И когда ночью человек взбирается по горным тропинкам кверху, он никого не встречает по пути; он уверен, что взойдет один, и никто ему не помешает.
Океан внизу, он дымен, влажен, ему понятны туманы и бледные души. По небу текут неяркие созвездия; крайние звезды, что недалеко от горизонта, уплывают глубже вниз, за черту вод, точно обрученные океану.
Он спит и видит сон: он ходит взад и вперед, из одного угла в другой, в какой-то зале. Зала небольшая. Очень светло, но никого нет, хотя где-то танцуют. Вдруг сзади появляется та, кого он знает и не знает. Как всегда, ее трудно разглядеть; по обыкновению, слегка болит при этом грудь и сердце, точно туда впустили слабого яду.
– Отчего вы здесь одни? – спрашивает она.
Он улыбается, молчит и продолжает ходить из угла в угол.
– Отчего вы все ходите тут?
Он опять молчит, хотя где-то у него внутри, ниже боли и яда, есть ответ; но жутко его сказать, и кто-то мешает.
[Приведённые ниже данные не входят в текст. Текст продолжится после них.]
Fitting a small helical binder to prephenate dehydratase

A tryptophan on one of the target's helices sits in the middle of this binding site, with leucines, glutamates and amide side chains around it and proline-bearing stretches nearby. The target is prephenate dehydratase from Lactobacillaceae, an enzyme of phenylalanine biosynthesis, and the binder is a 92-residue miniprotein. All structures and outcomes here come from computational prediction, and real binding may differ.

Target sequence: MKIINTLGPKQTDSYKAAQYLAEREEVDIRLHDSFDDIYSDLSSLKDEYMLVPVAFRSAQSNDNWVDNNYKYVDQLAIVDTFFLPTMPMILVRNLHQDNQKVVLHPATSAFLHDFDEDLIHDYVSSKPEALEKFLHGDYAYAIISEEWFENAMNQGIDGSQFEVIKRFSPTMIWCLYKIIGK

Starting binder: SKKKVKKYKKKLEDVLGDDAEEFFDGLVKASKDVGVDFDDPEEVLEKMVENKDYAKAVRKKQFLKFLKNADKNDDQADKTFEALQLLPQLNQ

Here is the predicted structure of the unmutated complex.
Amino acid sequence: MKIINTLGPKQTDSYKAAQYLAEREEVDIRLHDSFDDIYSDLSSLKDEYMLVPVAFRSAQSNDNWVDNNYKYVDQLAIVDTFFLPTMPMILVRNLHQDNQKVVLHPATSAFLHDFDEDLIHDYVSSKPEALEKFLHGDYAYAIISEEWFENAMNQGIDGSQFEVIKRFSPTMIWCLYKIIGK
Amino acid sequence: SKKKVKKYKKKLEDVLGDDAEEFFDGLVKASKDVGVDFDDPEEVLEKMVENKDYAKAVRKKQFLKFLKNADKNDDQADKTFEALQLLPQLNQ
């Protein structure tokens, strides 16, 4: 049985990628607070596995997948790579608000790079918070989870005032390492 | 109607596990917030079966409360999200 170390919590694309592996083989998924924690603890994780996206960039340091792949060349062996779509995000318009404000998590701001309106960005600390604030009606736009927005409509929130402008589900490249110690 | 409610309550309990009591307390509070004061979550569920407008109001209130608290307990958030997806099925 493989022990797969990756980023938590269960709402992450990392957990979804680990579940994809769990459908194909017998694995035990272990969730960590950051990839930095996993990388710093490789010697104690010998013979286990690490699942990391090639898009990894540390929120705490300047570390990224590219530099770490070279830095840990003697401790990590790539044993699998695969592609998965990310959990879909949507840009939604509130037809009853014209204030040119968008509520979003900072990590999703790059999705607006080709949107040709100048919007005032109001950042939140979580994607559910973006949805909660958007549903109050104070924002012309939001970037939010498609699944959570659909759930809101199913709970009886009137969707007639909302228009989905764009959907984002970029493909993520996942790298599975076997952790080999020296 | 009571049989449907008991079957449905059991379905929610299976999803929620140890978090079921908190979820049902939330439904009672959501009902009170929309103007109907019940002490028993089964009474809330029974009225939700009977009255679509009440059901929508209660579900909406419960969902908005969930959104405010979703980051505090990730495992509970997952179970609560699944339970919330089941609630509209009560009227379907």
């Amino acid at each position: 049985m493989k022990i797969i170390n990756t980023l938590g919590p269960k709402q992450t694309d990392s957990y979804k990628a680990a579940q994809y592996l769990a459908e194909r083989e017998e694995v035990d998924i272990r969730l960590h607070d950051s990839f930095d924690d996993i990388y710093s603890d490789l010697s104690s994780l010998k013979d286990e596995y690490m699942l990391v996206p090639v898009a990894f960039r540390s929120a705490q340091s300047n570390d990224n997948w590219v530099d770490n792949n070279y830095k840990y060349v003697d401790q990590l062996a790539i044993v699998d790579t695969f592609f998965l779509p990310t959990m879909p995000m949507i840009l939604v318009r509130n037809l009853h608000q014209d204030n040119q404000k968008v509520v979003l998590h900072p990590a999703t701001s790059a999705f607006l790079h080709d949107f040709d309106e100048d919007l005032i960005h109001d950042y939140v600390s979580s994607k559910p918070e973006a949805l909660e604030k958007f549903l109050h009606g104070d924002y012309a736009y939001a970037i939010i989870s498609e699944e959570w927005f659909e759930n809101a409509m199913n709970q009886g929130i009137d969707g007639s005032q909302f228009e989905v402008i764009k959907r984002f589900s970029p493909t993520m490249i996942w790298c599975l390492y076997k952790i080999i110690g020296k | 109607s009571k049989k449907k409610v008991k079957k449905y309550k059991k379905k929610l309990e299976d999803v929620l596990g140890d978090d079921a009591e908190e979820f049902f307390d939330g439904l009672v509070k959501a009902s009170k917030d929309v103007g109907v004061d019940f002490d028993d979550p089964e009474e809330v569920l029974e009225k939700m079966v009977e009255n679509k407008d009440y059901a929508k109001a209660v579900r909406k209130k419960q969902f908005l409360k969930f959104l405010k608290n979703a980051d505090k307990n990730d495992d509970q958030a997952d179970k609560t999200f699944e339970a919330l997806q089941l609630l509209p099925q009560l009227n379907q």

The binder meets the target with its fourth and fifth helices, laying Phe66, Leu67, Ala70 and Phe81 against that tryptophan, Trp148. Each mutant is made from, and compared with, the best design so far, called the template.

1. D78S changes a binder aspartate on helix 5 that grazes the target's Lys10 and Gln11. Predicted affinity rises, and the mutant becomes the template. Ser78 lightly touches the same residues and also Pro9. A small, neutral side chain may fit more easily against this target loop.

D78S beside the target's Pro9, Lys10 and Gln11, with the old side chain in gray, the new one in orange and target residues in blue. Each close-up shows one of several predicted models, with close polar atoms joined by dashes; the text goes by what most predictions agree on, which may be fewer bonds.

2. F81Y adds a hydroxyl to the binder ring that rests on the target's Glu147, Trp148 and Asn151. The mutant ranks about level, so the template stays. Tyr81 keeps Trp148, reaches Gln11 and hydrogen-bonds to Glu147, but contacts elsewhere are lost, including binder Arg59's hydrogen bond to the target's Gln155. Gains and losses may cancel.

Произносится он так:
– Никогда. Никогда. Никогда.
Он просыпается, пробует посмеяться над сном за то, что он «поэтичен», но слабая тоска все же давит сердце.
На берегу, у моря, веселый шум. Село на мель небольшое рыбацкое судно; со всего островка сошелся народ; добыли канатов, зацепили, стараются сдвинуть нос со светлого песка. Неизвестно, чье суденышко, но кажется, будто общее, и дело как-то касается каждого. Бранятся, лезут в воду. А на берегу мальчишки ходят колесом и поют девушки.